● **Exercise goal**: Repeat exactly every line that comes at or after the line containing "R9Q overlaid on", through the end of the entries below.

Dataset excerpts
◇ ◇ ◇

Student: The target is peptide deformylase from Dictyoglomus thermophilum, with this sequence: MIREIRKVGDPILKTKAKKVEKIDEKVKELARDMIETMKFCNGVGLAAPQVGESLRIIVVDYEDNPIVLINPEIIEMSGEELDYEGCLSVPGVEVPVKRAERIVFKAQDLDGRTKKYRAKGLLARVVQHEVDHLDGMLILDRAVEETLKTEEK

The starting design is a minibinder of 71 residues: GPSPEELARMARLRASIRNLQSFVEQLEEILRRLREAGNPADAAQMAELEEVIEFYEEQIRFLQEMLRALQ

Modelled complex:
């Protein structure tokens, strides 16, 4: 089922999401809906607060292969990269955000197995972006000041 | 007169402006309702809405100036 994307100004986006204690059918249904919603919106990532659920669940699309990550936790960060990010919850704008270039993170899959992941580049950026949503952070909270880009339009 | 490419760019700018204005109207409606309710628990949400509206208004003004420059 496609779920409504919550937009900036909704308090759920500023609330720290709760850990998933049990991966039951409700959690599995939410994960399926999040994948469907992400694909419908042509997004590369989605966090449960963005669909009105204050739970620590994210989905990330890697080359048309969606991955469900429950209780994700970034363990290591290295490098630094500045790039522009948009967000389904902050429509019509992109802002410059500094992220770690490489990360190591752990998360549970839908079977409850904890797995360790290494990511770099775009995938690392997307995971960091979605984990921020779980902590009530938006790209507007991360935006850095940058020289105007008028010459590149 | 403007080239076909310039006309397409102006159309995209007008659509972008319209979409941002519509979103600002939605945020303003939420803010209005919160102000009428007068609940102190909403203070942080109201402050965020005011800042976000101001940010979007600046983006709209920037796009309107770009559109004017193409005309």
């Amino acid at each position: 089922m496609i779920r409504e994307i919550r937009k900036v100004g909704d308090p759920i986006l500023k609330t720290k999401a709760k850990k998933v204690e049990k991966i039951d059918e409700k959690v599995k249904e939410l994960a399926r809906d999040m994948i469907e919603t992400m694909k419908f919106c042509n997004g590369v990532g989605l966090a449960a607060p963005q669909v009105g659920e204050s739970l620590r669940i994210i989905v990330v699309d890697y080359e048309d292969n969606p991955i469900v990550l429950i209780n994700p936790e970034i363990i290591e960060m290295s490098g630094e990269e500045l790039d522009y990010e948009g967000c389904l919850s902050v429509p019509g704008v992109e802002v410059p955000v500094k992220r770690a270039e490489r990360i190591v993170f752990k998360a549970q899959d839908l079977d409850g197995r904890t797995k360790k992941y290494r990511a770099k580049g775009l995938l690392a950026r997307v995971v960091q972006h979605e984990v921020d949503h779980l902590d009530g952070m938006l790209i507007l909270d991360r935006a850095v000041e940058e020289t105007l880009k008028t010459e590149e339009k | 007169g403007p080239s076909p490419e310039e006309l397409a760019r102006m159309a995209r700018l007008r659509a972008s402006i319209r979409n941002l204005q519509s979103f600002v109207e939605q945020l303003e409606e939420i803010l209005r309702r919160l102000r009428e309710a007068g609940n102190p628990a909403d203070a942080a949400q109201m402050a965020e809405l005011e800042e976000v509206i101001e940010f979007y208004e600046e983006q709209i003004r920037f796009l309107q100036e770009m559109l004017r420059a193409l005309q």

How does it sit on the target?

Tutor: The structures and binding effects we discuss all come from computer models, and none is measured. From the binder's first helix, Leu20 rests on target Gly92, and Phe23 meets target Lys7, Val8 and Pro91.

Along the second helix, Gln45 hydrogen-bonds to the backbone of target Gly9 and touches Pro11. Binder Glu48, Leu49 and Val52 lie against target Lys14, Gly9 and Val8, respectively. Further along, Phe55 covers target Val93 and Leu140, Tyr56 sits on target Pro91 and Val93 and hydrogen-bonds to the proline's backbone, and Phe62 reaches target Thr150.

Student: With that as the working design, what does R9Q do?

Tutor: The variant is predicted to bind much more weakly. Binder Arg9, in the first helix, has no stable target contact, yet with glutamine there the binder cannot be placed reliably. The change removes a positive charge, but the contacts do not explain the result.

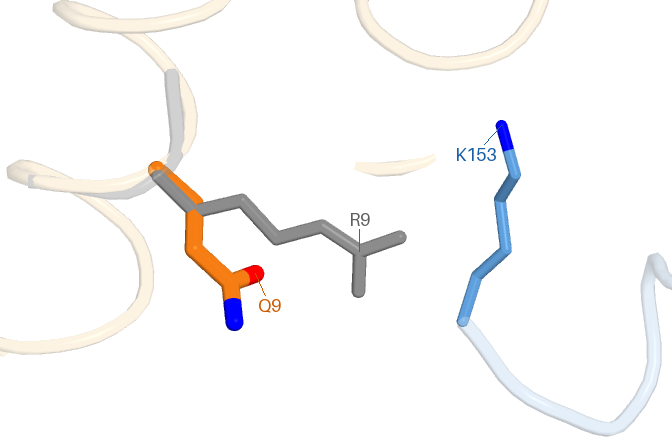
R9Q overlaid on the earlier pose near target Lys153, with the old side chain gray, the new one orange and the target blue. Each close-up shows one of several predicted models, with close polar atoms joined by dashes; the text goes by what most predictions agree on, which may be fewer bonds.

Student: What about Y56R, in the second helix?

◇ ◇ ◇

● **Answer to the problem**:
R9Q overlaid on the earlier pose near target Lys153, with the old side chain gray, the new one orange and the target blue. Each close-up shows one of several predicted models, with close polar atoms joined by dashes; the text goes by what most predictions agree on, which may be fewer bonds.

Student: What about Y56R, in the second helix?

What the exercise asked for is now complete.